Deciphering the structure of the COVID-19 virus E protein bound to human PALS1: starting with a motion-corrected cryo-EM micrograph of nanometer-scale granular dots (a), image processing and two-dimensional averaging produced low-resolution projections of the bound proteins from different orientations (b). Computer tools then transformed these 2D images into a 3D map (c). Blue indicates the most stable parts with the highest resolution and red indicates parts with lower resolution with more flexibility. This map provides enough detail to fit the amino acid building blocks of the two proteins into a final structure of the complex (d), where different parts of PALS1 are shown in blue, green and orange and the viral E protein is magenta. Credit: Brookhaven National Laboratory

“We used two-dimensional averaging and started to see some structural features shared by these particles. Our images showed the complex from different orientations, but at a rather low resolution,” Liu said. “We then use computational tools and infrastructure at Brookhaven’s Computational Science Initiative to perform three-dimensional reconstructions.

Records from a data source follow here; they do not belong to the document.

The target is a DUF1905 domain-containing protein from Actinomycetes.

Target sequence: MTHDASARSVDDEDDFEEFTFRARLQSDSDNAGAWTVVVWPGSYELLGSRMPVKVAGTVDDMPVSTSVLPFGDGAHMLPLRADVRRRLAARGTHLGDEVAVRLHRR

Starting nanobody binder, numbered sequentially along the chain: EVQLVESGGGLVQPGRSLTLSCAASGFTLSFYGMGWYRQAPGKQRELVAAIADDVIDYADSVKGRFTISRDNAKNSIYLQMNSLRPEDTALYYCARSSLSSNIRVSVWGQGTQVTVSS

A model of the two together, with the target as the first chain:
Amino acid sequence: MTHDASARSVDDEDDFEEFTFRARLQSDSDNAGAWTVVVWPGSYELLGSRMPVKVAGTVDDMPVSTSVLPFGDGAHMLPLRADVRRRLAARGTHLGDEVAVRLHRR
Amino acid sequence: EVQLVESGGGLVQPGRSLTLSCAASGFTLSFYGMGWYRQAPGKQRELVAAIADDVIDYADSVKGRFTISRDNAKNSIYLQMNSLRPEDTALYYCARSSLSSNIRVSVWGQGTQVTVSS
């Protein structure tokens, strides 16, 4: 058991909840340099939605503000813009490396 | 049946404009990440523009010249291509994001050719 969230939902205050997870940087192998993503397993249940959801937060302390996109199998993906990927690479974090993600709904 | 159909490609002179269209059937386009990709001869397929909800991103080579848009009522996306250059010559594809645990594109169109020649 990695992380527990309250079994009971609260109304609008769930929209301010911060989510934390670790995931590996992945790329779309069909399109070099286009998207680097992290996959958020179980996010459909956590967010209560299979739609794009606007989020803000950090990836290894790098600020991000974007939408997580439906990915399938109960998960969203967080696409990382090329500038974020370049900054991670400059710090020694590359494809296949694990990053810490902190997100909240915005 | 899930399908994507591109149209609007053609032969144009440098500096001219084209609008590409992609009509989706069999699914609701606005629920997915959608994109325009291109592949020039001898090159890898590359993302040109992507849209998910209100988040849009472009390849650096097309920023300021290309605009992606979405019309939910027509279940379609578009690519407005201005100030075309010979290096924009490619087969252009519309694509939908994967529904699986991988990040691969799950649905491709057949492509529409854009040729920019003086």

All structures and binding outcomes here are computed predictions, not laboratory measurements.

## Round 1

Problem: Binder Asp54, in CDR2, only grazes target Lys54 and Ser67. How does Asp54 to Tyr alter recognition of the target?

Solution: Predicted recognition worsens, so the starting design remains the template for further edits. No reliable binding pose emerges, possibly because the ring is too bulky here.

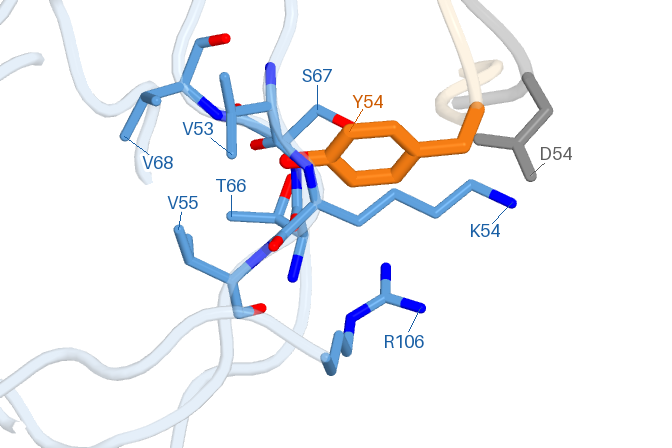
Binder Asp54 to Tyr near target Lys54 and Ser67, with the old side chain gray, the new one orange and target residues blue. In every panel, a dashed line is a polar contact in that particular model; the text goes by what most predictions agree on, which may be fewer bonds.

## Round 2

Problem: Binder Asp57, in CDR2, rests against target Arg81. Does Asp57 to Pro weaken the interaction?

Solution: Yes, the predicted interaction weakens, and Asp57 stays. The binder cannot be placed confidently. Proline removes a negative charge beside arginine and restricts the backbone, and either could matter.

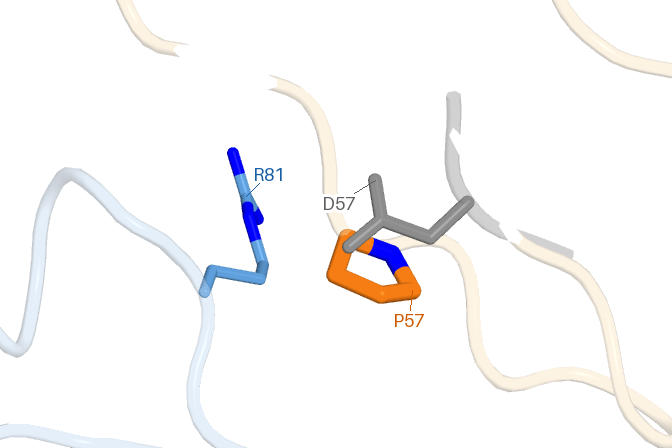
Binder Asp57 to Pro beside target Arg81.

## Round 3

These give us a 3D model – an experimental map of the structure.”

With an overall resolution of 3.65 Angstroms (the size of just a few atoms), the map contained enough information about the unique characteristics of the individual amino acids that make up the two proteins for the scientists to piece together the known structures of those amino acids. to fit. the card.

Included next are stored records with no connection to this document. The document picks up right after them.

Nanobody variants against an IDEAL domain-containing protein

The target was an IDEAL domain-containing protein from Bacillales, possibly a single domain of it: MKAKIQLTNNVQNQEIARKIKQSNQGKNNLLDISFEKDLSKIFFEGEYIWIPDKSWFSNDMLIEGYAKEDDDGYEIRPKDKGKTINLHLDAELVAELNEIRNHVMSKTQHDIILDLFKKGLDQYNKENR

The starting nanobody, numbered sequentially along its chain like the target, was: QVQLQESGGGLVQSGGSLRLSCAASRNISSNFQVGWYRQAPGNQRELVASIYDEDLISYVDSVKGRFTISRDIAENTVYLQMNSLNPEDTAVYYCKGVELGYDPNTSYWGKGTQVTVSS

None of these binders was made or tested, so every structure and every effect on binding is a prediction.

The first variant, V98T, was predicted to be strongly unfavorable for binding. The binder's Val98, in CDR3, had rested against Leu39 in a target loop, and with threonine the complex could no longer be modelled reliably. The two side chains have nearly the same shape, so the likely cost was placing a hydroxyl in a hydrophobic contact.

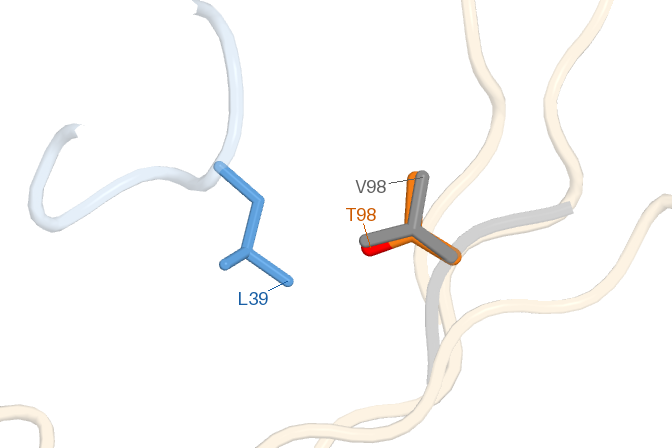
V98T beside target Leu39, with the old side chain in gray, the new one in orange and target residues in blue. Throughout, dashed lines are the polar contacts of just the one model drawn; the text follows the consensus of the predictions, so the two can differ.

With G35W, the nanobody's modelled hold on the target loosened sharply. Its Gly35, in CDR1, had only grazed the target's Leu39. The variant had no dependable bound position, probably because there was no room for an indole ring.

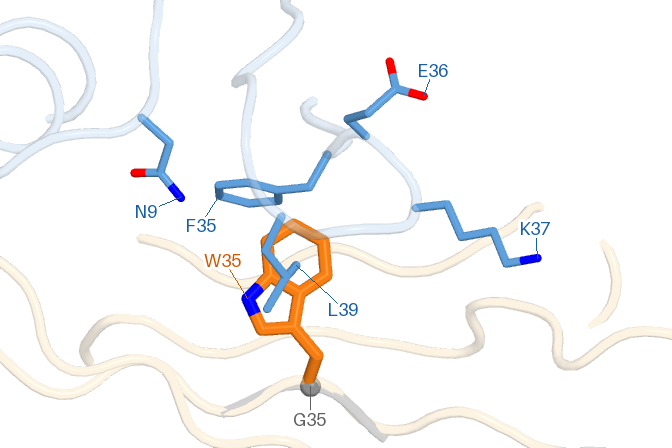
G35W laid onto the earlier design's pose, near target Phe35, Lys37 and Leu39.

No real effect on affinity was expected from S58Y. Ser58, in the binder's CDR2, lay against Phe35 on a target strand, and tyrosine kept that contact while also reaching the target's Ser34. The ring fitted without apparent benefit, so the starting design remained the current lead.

“We can see how the chain of amino acids that make up the PALS1 protein folds to form three structural components or domains, and how the much smaller chain of amino acids that make up the E protein folds into a hydrophobic pocket between two of those two.” fits. domains,” said Liu.

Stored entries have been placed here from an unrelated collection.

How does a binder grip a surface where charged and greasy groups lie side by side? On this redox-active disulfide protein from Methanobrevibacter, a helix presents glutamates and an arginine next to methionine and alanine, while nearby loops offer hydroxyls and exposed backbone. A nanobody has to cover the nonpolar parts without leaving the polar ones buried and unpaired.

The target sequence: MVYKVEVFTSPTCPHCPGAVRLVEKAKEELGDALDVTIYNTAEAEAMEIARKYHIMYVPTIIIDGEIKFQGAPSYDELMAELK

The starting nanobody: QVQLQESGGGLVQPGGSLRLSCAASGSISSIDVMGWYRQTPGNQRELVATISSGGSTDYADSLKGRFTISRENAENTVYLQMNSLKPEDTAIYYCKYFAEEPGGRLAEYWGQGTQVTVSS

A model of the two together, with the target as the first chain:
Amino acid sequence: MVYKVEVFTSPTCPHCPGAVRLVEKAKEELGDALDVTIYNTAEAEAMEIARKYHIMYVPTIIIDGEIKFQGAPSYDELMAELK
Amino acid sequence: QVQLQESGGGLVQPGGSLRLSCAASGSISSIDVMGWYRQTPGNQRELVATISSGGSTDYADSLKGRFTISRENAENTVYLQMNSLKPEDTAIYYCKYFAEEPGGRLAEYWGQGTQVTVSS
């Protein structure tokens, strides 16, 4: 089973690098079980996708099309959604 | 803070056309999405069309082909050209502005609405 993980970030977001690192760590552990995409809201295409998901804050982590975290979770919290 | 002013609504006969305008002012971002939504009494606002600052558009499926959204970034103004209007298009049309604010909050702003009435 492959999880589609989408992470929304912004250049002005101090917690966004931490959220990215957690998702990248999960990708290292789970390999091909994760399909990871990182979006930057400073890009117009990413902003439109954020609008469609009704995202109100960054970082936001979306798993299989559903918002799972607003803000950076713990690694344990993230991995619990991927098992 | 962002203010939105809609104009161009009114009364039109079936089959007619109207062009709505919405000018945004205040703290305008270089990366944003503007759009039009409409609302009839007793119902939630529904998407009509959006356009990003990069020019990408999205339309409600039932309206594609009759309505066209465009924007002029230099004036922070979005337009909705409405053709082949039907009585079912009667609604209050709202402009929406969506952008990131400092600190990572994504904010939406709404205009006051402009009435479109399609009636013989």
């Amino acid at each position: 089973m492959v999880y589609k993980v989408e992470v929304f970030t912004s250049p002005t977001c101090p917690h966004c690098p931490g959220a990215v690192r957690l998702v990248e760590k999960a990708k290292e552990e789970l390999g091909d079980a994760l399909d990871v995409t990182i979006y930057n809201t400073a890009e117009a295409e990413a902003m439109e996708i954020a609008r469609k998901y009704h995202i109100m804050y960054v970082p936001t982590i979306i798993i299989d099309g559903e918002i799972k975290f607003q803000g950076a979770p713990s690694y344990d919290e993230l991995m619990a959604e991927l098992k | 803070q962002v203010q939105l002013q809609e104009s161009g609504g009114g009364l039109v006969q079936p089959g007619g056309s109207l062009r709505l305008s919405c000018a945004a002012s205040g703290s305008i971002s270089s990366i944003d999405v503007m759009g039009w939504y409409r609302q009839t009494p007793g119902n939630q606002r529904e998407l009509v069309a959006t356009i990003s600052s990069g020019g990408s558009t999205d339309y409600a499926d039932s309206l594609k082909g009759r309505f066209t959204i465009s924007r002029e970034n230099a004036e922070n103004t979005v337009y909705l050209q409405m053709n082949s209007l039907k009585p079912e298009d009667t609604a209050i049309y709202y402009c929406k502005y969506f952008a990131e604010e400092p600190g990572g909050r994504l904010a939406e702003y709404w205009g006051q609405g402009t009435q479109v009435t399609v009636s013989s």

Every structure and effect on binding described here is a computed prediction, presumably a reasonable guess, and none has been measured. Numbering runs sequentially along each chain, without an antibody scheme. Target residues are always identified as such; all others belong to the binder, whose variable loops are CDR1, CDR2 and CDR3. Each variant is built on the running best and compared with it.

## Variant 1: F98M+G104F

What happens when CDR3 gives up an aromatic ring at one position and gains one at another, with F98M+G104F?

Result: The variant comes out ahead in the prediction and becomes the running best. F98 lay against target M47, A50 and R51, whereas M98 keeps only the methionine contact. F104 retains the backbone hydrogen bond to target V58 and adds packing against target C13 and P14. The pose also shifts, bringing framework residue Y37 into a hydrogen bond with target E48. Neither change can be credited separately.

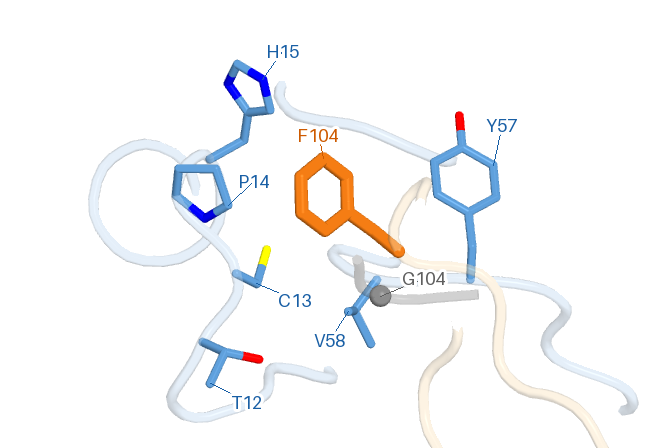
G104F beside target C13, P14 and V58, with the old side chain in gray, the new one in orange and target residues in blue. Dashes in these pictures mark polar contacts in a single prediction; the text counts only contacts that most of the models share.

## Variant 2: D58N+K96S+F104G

The model provides both the structural details and an understanding of the intermolecular forces that allow E proteins to wrench PALS1 from its place deep within an infected cell at the cell’s outer boundary.

“Now we can explain how the interactions pull PALS1 out of the human lung cell junction and contribute to the damage,” Liu said.

Consequences for drugs and evolution

“This structure provides the basis for our computational science colleagues to conduct docking studies and molecular dynamic simulations to look for drugs or drug-like molecules that can block the interaction,” said John Shanklin, chair of Brookhaven Lab’s Department of Biology and a co-author of the study. author of the paper. “And if they identify promising leads, we have the analytical capabilities to rapidly screen such drug candidates to identify those that may hold the key to preventing severe impacts from COVID-19.”

By understanding the dynamics of this protein interaction, scientists can also track how viruses like SARS-CoV-2 evolve.

“If the virus protein PALS1 pulls out of the cell junction, it can help to spread the virus more easily. That would give a selective advantage to the virus. Any traits that increase the survival, spread or delivery of the virus are likely to be preserved,” Liu said.

The longer the virus continues to circulate, the more likely it is that new evolutionary advantages will emerge.

“This is another reason why it is so vital for us to identify and implement promising therapies,” Liu said. “In addition to preventing the most serious infections, drugs that effectively treat COVID-19 will keep us ahead of these mutations.”

Reference: June 8, 2021, Nature Communications.
DOI: 10.1038/s41467-021-23533-x

This research was funded by Brookhaven National Laboratory’s COVID-19 Laboratory Directed Research and Development (LDRD) fund. LBMS is supported by the DOE Office of Science (BER), NSLS-II is a DOE Office of Science user facility, supported by the Office of Science (BES).